> _EXERCISE INSTRUCTIONS_: Could you set down exactly the lines in the records below between the line holding "A glutamine in" and the line holding "16, 4: 099974700098679509925790990398959340", inclusive?

Records excerpted from a collection:
↓↓↓
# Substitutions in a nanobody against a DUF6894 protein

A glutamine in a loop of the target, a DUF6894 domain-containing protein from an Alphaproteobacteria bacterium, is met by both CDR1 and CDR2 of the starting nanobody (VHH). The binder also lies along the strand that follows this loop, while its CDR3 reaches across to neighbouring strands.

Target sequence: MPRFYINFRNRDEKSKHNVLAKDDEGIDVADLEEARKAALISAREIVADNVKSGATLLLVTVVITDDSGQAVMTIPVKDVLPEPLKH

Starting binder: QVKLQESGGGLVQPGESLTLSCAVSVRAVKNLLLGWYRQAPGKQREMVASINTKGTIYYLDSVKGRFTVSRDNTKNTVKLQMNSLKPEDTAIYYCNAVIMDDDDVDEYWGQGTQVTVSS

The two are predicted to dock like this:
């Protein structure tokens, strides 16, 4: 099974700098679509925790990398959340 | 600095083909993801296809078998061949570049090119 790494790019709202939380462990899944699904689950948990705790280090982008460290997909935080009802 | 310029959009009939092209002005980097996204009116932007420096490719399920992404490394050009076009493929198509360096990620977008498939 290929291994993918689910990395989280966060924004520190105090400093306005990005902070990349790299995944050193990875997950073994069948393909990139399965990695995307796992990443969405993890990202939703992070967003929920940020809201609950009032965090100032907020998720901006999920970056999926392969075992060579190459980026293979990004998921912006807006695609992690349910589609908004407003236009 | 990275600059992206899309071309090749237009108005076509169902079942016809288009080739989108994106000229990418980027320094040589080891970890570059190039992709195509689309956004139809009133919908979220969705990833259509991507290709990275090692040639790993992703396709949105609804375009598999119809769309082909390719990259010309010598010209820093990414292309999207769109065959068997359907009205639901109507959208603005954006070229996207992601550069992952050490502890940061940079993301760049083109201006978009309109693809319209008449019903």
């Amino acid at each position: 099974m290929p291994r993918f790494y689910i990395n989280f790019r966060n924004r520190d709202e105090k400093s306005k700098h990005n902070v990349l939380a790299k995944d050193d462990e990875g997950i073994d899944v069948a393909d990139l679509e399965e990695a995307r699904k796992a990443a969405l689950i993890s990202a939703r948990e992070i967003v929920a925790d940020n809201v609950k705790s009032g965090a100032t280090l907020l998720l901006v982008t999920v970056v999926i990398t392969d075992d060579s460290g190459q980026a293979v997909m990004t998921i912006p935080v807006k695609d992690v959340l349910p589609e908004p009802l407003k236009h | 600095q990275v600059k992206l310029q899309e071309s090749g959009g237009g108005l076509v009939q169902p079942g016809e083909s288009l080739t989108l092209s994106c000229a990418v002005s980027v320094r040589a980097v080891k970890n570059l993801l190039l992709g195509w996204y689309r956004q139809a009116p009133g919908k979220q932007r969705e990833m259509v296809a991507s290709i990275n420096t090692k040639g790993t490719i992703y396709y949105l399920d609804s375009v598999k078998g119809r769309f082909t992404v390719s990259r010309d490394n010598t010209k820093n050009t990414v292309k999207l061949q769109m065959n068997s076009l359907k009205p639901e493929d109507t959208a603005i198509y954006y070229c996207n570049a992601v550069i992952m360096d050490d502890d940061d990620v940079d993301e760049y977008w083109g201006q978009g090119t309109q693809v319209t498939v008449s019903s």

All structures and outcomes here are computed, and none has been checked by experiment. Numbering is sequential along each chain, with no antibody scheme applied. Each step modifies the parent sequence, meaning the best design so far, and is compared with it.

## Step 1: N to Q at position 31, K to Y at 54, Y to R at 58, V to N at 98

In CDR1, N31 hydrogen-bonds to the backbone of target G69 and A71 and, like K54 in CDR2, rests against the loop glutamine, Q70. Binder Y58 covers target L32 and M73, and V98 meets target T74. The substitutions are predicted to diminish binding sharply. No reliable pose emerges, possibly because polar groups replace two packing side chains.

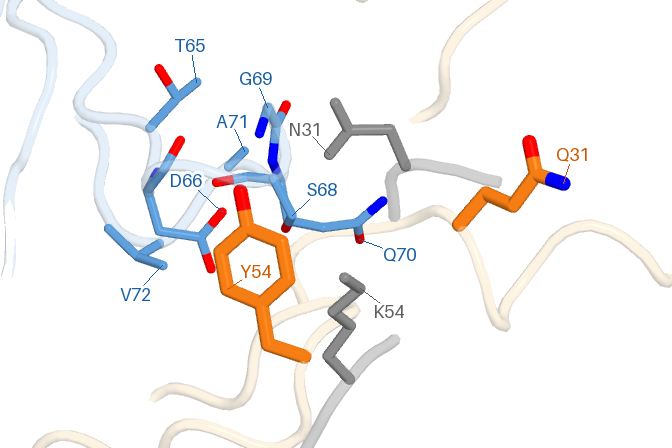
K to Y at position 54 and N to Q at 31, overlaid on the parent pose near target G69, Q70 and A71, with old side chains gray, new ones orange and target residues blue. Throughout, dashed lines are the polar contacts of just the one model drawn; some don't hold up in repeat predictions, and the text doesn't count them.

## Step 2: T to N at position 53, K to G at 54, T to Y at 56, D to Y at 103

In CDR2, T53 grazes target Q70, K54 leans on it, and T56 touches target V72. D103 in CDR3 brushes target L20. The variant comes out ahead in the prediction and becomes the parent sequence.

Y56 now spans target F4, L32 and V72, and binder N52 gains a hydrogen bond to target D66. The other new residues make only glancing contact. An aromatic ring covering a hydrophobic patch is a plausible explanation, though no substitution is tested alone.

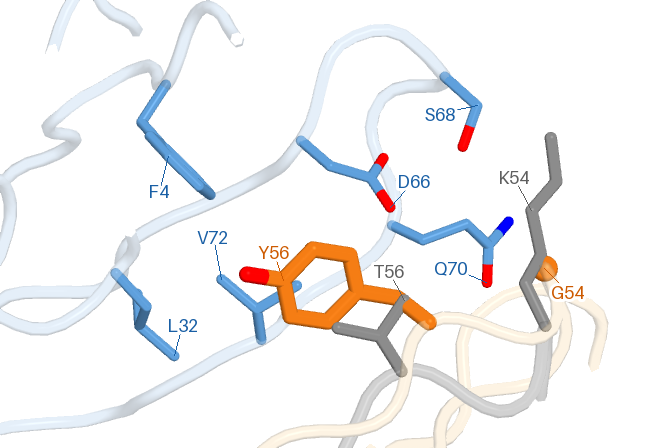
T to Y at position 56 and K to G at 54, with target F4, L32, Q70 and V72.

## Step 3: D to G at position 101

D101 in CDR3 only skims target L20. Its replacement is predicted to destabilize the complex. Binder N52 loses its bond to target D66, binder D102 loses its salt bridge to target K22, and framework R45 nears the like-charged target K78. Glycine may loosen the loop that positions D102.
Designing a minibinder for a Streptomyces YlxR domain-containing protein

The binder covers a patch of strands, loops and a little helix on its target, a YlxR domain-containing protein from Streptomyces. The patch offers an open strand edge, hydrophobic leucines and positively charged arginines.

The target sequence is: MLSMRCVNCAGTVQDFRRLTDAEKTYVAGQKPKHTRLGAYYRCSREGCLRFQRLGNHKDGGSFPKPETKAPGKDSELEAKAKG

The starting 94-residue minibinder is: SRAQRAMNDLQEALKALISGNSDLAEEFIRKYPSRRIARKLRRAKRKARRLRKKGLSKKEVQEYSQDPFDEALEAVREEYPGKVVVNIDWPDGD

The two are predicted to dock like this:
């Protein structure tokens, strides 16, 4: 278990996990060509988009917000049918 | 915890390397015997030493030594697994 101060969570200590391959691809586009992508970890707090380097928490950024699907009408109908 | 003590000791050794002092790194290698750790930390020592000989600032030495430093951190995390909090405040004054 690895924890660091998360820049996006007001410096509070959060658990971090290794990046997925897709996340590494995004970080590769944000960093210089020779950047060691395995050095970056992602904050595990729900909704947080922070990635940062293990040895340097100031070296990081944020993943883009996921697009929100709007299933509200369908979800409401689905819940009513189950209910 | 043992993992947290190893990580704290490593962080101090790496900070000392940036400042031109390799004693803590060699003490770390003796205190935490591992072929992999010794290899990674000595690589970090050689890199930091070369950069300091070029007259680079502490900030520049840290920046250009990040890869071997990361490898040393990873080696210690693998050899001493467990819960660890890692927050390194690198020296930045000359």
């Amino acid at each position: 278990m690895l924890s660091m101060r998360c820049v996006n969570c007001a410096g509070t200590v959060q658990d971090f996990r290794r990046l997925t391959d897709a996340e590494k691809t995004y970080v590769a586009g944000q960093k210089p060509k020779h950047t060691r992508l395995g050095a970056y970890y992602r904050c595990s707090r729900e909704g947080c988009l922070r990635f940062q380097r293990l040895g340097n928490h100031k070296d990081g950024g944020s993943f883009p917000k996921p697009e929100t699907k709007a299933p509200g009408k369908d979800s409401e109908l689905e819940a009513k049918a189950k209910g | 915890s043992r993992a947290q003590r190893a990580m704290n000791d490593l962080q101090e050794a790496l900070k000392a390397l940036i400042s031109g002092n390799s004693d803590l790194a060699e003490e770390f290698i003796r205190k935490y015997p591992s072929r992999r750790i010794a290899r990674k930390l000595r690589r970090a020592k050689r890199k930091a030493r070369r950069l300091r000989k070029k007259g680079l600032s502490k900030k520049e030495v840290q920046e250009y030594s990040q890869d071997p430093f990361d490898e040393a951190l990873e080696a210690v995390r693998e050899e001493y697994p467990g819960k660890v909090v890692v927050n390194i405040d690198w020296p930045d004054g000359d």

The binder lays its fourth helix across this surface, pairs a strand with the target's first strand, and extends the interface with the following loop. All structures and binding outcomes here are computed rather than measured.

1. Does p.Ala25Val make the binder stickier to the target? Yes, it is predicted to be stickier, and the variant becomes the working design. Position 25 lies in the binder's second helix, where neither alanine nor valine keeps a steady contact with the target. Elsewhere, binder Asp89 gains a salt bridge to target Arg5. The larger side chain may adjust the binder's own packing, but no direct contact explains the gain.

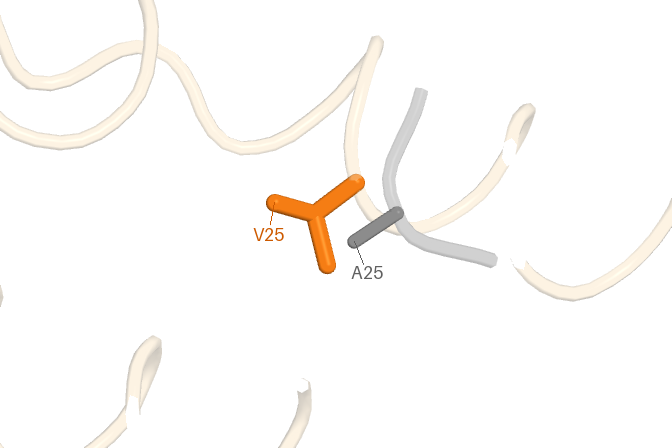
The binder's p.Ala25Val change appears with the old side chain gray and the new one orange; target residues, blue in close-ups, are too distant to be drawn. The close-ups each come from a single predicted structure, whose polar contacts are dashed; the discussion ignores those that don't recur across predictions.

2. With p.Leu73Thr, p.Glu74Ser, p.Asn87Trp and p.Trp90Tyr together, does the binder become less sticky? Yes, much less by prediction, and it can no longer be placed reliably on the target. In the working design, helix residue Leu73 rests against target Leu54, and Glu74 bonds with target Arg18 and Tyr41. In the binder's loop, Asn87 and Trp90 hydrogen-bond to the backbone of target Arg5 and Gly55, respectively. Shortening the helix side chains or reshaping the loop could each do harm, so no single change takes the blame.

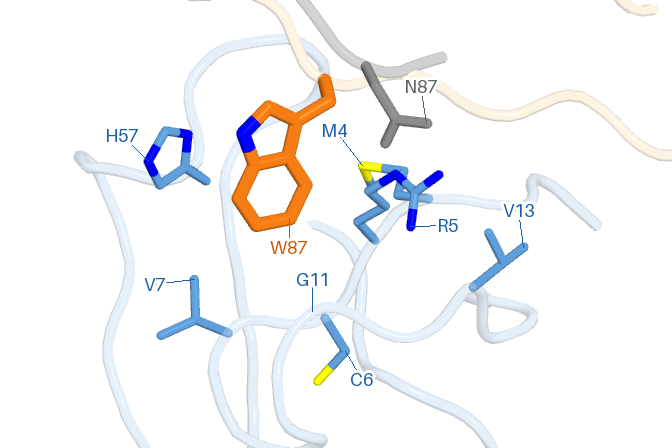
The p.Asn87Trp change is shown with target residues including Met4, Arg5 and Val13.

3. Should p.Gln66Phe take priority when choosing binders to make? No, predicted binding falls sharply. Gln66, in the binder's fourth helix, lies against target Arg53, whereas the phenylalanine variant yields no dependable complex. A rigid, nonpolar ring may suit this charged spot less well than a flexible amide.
↑↑↑
> _FINISHED EXERCISE_:
A glutamine in a loop of the target, a DUF6894 domain-containing protein from an Alphaproteobacteria bacterium, is met by both CDR1 and CDR2 of the starting nanobody (VHH). The binder also lies along the strand that follows this loop, while its CDR3 reaches across to neighbouring strands.

Target sequence: MPRFYINFRNRDEKSKHNVLAKDDEGIDVADLEEARKAALISAREIVADNVKSGATLLLVTVVITDDSGQAVMTIPVKDVLPEPLKH

Starting binder: QVKLQESGGGLVQPGESLTLSCAVSVRAVKNLLLGWYRQAPGKQREMVASINTKGTIYYLDSVKGRFTVSRDNTKNTVKLQMNSLKPEDTAIYYCNAVIMDDDDVDEYWGQGTQVTVSS

The two are predicted to dock like this:
């Protein structure tokens, strides 16, 4: 099974700098679509925790990398959340 | 600095083909993801296809078998061949570049090119 790494790019709202939380462990899944699904689950948990705790280090982008460290997909935080009802 | 310029959009009939092209002005980097996204009116932007420096490719399920992404490394050009076009493929198509360096990620977008498939 290929291994993918689910990395989280966060924004520190105090400093306005990005902070990349790299995944050193990875997950073994069948393909990139399965990695995307796992990443969405993890990202939703992070967003929920940020809201609950009032965090100032907020998720901006999920970056999926392969075992060579190459980026293979990004998921912006807006695609992690349910589609908004407003236009 | 990275600059992206899309071309090749237009108005076509169902079942016809288009080739989108994106000229990418980027320094040589080891970890570059190039992709195509689309956004139809009133919908979220969705990833259509991507290709990275090692040639790993992703396709949105609804375009598999119809769309082909390719990259010309010598010209820093990414292309999207769109065959068997359907009205639901109507959208603005954006070229996207992601550069992952050490502890940061940079993301760049083109201006978009309109693809319209008449019903």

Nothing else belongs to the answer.